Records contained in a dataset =
-- -- --
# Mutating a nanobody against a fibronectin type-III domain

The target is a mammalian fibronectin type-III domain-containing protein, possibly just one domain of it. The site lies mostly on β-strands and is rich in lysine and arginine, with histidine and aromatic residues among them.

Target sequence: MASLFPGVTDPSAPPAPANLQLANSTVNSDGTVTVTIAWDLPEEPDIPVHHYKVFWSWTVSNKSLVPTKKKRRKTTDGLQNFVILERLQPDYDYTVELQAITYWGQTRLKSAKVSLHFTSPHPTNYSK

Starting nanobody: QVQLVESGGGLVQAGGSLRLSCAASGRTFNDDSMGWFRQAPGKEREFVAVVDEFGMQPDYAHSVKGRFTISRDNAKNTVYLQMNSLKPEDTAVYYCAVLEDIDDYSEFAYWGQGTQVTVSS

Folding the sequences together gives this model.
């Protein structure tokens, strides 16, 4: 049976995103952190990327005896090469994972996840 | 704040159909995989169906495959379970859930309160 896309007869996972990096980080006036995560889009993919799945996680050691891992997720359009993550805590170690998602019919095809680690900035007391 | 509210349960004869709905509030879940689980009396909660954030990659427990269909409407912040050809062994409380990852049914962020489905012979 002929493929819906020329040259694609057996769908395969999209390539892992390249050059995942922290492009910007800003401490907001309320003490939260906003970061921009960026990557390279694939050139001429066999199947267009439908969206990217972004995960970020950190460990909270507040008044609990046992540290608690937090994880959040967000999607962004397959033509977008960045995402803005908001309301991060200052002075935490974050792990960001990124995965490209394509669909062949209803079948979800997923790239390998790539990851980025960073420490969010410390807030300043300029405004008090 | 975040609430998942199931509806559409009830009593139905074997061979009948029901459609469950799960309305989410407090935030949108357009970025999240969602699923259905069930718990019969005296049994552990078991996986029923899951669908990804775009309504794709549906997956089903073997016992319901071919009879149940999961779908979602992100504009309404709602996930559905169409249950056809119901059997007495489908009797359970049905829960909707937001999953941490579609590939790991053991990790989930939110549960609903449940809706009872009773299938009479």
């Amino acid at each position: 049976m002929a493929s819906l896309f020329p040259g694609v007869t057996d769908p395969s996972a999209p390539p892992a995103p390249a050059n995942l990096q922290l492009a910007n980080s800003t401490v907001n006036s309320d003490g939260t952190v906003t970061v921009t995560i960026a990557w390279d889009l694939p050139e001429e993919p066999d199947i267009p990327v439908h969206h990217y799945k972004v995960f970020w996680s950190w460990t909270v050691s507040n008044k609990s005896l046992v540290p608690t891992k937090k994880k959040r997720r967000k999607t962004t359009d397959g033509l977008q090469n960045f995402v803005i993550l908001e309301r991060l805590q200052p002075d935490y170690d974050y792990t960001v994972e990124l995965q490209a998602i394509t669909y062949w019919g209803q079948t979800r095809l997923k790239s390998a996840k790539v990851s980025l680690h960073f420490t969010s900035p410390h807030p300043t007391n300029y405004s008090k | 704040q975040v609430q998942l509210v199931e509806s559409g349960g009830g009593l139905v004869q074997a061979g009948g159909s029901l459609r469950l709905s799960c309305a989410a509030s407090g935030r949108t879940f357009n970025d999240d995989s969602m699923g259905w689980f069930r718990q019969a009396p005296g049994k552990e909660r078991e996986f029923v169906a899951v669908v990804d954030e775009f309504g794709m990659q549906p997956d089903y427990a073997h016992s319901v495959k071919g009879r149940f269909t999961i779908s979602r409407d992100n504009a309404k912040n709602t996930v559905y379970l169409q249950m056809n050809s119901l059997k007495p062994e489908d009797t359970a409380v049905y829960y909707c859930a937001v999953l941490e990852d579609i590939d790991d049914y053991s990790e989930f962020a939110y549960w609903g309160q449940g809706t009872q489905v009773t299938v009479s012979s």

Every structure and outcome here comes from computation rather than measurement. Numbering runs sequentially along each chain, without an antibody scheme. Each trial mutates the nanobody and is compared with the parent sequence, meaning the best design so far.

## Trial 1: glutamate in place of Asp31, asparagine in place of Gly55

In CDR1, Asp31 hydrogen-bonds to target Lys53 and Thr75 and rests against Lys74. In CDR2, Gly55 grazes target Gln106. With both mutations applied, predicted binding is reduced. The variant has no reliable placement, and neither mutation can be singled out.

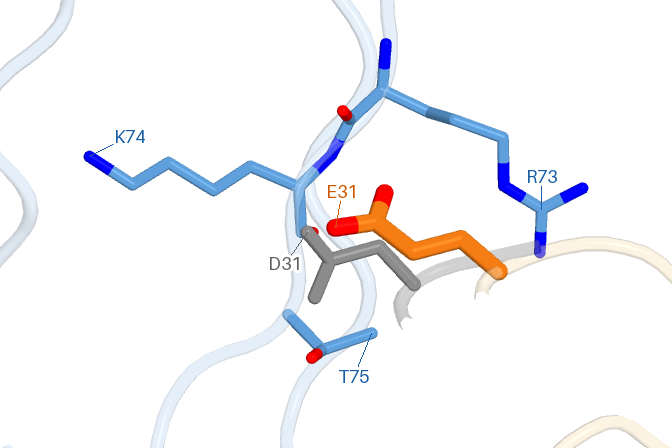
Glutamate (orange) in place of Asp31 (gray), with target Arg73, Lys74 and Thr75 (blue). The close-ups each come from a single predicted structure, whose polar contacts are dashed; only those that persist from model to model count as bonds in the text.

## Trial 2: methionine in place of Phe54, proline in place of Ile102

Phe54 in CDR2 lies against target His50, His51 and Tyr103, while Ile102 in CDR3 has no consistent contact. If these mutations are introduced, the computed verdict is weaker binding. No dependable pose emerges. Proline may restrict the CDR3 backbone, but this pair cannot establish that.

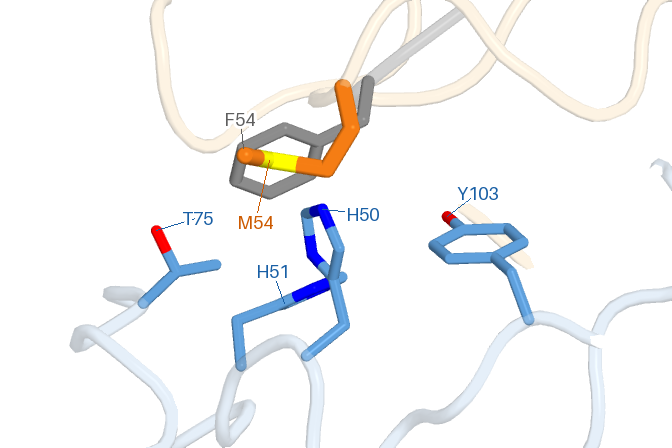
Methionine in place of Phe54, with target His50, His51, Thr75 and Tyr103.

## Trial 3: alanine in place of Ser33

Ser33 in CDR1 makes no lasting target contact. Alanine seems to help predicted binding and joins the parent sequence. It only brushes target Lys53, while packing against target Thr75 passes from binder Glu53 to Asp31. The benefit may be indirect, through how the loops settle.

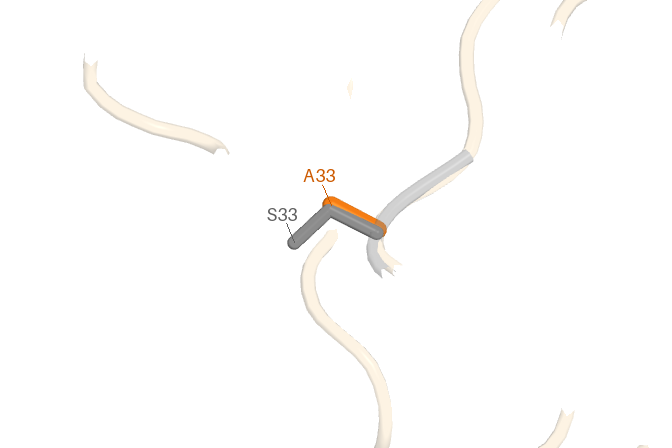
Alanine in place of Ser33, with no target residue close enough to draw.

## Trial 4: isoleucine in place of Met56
-- -- --
Activity = Check each line above for the word "fibronectin" and copy the ones that have it.

The completed task =
# Mutating a nanobody against a fibronectin type-III domain
The target is a mammalian fibronectin type-III domain-containing protein, possibly just one domain of it. The site lies mostly on β-strands and is rich in lysine and arginine, with histidine and aromatic residues among them.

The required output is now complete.